Detection of IFN-β, IRF-1, IFNα/βR, and IRF-2 transcripts in murine TG following explantation. RT-PCR was used to detect IFN-β (A), IRF-1 (B), IFNα/βR (C), and IRF-2 (D), and each was compared to the level of cyclophilin mRNA. Duplicate samples of TG explant RNA from 0, 1, 2, and 4 h p.e. were analyzed. Products were separated by agarose gel electrophoresis, followed by fluorimager scanning and analysis using ImageQuant software. The relative amount of cDNA is expressed in arbitrary units representing the ratio between the intensity of the PCR product band to the intensity of cyclophilin. The ratio at the zero time point is designated 1. L indicates latent.

FIG. 6

Immunostaining of IFN protein in TG following explantation. Latently infected or uninfected BALB/c mice were sacrificed, and TG were excised and incubated in culture medium for 0 to 24 h. Paraffin-embedded sections of latently infected TG at 0 (A), 4 (B), 8 (C), and 24 (D) h p.e. and of uninfected TG 0 (E) and 4 (F) h p.e. were processed as described in Materials and Methods and reacted with rabbit polyclonal antisera against IFN-α and -β. The experiment was repeated twice, and duplicate slides were screened.

FIG. 7

Putative IRF-1 binding sites in the HSV-1 17+ genome, identified by sequence analysis using the Findpatterns function of the Genetics Computer Group (Madison, Wis.) software.

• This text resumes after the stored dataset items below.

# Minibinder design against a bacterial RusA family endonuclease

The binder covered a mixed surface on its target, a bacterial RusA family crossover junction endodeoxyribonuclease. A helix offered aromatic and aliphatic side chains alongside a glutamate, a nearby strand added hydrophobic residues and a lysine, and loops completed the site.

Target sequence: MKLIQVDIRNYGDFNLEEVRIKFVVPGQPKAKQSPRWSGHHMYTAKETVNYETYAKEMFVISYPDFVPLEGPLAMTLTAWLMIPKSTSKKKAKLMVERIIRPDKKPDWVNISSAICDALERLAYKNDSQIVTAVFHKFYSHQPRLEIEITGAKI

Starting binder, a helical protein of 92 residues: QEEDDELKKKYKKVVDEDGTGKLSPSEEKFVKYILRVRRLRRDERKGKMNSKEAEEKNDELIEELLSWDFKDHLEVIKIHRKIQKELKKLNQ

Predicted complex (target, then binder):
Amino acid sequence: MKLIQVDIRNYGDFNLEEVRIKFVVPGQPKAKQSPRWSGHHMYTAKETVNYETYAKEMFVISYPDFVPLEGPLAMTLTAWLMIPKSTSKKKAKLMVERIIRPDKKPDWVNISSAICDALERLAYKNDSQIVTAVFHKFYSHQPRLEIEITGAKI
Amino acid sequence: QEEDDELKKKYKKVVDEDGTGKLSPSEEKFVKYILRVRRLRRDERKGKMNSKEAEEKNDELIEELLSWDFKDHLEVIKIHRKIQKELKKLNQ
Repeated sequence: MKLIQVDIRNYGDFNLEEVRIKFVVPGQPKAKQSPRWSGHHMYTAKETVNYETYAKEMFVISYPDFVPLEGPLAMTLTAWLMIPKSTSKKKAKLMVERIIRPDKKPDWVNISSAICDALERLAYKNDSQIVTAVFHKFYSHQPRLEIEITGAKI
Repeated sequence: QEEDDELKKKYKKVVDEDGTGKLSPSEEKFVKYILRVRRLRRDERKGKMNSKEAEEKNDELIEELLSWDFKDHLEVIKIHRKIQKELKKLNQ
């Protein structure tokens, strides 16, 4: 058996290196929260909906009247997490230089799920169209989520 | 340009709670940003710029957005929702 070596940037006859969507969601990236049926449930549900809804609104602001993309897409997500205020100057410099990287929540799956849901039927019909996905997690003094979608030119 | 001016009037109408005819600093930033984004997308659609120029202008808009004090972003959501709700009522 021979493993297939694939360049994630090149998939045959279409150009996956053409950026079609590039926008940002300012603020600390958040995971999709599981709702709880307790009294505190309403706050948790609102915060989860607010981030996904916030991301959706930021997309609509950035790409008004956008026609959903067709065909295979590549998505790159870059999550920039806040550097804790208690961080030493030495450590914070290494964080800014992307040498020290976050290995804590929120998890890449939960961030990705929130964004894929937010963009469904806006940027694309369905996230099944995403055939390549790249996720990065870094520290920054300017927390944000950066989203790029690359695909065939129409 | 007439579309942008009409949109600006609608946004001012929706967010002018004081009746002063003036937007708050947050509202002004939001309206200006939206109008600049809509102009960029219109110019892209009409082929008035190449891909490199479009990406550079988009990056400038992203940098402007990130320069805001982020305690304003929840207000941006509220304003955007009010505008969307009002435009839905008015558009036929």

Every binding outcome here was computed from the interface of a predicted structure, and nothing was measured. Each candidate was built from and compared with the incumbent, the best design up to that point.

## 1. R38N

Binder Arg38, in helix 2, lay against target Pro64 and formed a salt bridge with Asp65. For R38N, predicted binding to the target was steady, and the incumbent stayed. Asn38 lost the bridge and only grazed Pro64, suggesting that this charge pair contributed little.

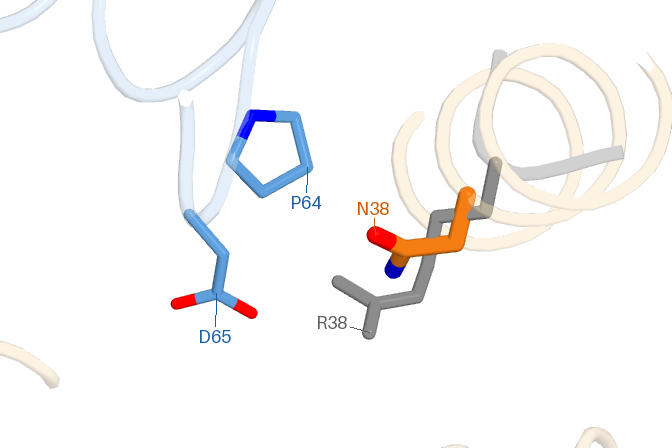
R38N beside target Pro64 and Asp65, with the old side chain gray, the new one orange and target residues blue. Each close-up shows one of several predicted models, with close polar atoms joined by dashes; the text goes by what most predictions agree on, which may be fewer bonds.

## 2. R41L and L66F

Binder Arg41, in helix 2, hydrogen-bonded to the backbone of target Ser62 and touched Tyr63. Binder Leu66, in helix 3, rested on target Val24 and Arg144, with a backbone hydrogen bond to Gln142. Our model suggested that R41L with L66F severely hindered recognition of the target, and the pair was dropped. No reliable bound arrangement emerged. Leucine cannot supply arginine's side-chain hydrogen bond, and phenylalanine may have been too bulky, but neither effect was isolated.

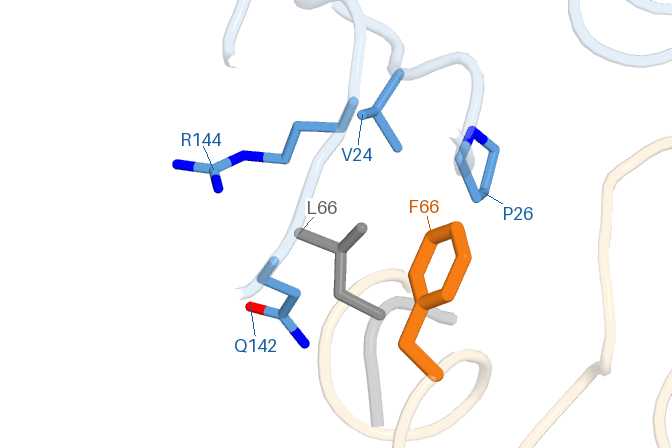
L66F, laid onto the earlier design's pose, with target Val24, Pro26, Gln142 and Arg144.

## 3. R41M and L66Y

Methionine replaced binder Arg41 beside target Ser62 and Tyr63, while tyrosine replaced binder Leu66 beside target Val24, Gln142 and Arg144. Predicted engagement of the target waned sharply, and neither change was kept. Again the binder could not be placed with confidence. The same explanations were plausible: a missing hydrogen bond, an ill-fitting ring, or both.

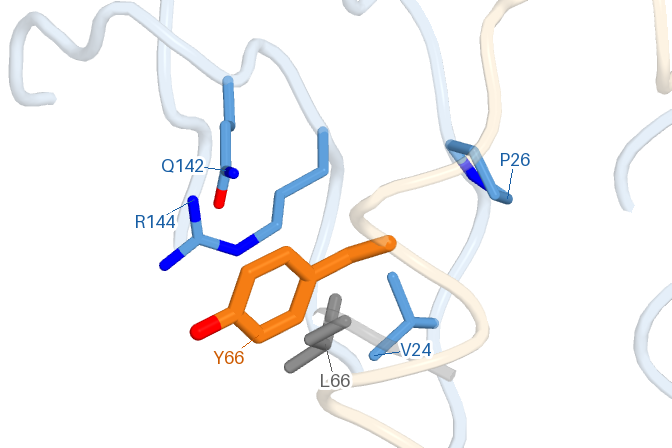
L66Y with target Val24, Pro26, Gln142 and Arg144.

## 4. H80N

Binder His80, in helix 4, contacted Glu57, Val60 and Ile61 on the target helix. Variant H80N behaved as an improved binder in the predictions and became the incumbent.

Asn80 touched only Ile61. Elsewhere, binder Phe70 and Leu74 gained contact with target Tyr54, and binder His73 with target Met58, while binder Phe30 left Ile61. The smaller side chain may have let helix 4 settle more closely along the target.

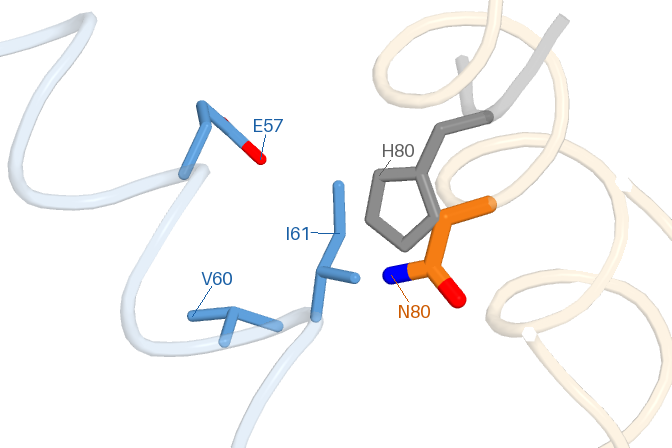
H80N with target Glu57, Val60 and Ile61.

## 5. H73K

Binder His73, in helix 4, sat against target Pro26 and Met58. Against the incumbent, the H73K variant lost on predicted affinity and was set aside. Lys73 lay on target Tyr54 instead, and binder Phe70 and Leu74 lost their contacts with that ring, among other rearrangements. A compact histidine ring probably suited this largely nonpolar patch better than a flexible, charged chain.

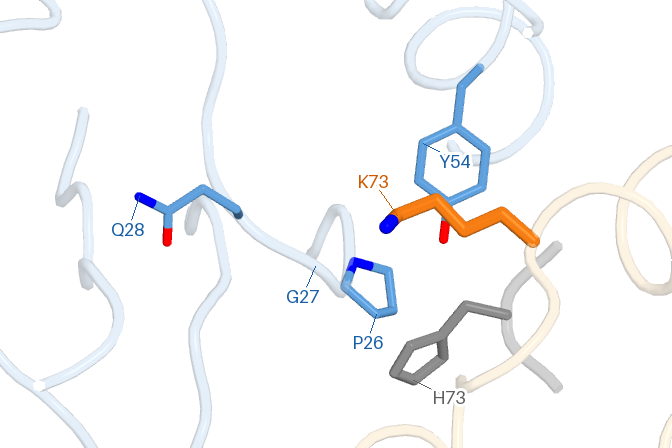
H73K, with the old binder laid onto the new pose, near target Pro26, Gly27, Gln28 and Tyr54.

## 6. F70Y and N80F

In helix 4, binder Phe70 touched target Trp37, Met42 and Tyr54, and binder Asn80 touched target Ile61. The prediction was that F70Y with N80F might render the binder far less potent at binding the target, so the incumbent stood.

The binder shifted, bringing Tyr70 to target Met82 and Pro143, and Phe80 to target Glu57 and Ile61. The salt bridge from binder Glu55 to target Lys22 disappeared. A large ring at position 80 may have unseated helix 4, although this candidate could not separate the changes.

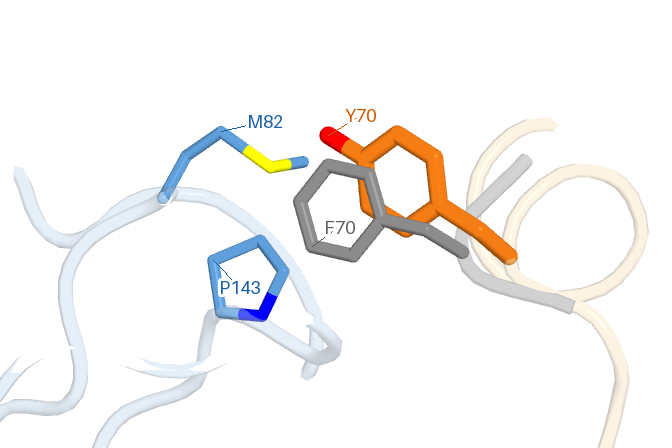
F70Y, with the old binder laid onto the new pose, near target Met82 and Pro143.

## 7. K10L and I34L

The HSV-1 complete genome sequence (GenBank locus HE1CG accession no. X14112) was searched for the consensus IRF-1 binding site in IFN promoters the hexamer AAGTGA (56). Sequence matches are listed by sequence location, and gene name.

FIG. 8

RT-PCR detection of TNF-α, cyclophilin, and β-actin transcripts in murine TG cultured for various times p.e. RNA from latently infected TG explants was prepared and analyzed by RT-PCR for TNF-α (A), and β-actin (B), and cyclophilin as described in Materials and Methods. Products were visualized by ethidium bromide staining as shown in the inserts. The graphs represent the ratio between the PCR product band and the cyclophilin band. The ratio at the time of explant (time zero) was determined as 1. Experiments were done in duplicate in four separate experiments. L indicates latent.